> **Task goal**
Copy every line that contains the string "Trial" from the entries below.

▬▬▬▬▬▬▬▬▬▬

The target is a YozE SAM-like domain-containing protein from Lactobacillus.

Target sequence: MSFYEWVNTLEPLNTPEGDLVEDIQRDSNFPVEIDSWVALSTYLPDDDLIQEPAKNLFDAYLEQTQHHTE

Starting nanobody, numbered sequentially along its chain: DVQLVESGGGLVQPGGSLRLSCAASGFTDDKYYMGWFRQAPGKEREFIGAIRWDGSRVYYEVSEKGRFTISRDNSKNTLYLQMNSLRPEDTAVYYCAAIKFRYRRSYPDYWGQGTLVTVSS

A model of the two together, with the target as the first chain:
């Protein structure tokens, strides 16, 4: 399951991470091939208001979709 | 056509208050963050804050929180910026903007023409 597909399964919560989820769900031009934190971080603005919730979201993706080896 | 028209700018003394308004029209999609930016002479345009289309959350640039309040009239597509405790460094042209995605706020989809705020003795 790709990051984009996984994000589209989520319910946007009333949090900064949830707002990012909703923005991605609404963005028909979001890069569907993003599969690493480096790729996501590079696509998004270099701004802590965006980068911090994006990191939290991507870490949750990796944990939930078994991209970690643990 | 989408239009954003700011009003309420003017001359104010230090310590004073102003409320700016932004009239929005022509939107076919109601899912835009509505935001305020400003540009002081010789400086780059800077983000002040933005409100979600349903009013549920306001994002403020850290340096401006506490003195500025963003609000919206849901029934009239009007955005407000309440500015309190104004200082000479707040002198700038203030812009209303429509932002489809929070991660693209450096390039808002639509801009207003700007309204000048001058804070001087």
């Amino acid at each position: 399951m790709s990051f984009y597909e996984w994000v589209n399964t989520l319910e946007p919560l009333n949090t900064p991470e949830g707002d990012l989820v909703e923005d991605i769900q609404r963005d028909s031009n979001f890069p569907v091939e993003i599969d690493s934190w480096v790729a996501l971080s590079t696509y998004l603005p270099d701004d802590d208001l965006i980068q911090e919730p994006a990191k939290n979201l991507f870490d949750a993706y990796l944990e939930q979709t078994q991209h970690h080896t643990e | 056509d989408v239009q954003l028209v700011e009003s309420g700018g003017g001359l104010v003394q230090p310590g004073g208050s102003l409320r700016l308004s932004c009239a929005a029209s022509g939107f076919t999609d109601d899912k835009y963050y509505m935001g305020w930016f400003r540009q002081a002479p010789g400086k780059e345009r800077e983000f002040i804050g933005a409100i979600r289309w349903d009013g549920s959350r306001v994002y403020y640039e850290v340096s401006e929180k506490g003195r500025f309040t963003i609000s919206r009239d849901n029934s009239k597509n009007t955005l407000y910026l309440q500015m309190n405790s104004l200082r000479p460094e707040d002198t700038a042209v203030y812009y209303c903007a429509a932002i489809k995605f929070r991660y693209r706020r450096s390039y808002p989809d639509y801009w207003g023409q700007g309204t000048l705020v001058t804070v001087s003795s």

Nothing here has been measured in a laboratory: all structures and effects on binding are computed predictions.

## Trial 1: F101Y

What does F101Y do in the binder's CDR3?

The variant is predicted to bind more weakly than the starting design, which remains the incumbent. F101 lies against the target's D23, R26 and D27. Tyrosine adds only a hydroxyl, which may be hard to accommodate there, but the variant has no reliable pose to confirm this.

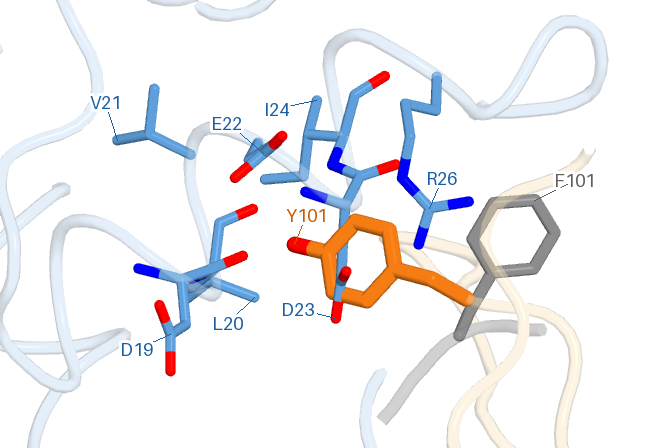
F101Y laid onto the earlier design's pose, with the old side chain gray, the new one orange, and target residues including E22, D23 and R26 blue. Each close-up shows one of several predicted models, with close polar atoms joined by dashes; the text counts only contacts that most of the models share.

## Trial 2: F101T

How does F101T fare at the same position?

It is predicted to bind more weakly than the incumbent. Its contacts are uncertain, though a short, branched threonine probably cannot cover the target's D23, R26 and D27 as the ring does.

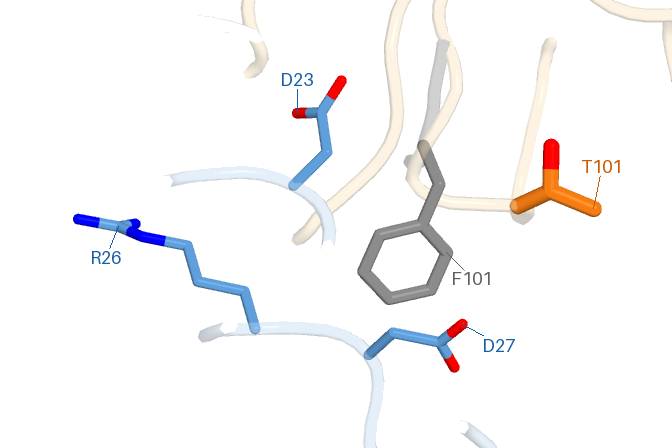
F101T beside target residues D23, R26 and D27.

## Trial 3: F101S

▬▬▬▬▬▬▬▬▬▬

> **Your response**
## Trial 1: F101Y
## Trial 2: F101T
## Trial 3: F101S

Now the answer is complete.